Saved data entries
----------
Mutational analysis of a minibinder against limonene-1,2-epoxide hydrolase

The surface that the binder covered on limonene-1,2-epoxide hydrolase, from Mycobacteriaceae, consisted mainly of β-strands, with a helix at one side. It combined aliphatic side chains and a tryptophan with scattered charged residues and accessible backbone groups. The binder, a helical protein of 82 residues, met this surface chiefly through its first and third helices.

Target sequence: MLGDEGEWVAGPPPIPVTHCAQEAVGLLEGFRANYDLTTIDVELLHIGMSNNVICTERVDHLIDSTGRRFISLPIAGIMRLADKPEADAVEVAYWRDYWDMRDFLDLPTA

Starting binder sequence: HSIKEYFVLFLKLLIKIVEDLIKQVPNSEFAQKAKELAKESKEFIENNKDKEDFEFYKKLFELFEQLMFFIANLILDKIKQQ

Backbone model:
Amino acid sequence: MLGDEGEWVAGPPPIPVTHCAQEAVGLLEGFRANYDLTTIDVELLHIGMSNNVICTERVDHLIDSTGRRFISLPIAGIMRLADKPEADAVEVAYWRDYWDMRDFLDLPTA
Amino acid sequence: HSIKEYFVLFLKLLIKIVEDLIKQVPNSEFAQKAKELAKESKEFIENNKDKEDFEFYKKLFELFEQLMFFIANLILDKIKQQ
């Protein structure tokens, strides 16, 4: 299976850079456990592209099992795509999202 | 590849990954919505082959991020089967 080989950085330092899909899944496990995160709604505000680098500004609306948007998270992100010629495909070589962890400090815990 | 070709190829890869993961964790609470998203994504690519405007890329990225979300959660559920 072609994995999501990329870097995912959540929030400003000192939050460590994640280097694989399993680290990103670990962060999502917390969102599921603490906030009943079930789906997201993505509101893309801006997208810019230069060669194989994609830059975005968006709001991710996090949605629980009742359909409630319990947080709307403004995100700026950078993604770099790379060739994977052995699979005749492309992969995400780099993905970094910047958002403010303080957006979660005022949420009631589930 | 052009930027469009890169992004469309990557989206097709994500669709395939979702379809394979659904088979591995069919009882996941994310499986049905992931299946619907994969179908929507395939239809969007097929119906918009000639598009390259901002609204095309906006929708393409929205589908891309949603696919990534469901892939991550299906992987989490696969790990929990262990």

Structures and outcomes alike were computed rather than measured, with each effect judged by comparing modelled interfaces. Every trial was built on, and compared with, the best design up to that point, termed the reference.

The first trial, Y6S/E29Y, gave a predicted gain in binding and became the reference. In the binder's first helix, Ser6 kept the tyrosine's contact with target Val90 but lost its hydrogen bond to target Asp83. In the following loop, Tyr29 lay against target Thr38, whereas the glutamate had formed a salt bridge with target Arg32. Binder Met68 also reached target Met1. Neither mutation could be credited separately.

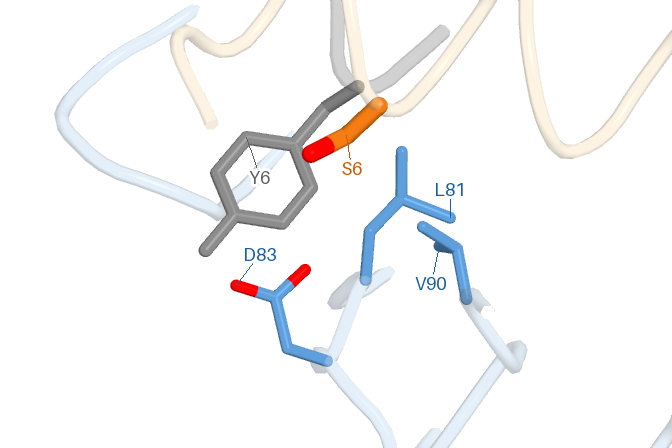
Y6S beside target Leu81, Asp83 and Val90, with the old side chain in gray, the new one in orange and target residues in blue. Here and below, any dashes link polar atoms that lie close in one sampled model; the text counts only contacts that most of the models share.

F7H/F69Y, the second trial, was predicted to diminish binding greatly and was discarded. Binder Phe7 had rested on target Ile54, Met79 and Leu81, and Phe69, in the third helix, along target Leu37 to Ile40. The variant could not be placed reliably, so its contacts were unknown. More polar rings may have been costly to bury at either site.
----------
- **What you need to do**
All lines of the records above with the word "MLGDEGEWVAGPPPIPVTHCAQEAVGLLEGFRANYDLTTIDVELLHIGMSNNVICTERVDHLIDSTGRRFISLPIAGIMRLADKPEADAVEVAYWRDYWDMRDFLDLPTA" in them are to be copied.

- **Answer to the exercise**
Target sequence: MLGDEGEWVAGPPPIPVTHCAQEAVGLLEGFRANYDLTTIDVELLHIGMSNNVICTERVDHLIDSTGRRFISLPIAGIMRLADKPEADAVEVAYWRDYWDMRDFLDLPTA
Amino acid sequence: MLGDEGEWVAGPPPIPVTHCAQEAVGLLEGFRANYDLTTIDVELLHIGMSNNVICTERVDHLIDSTGRRFISLPIAGIMRLADKPEADAVEVAYWRDYWDMRDFLDLPTA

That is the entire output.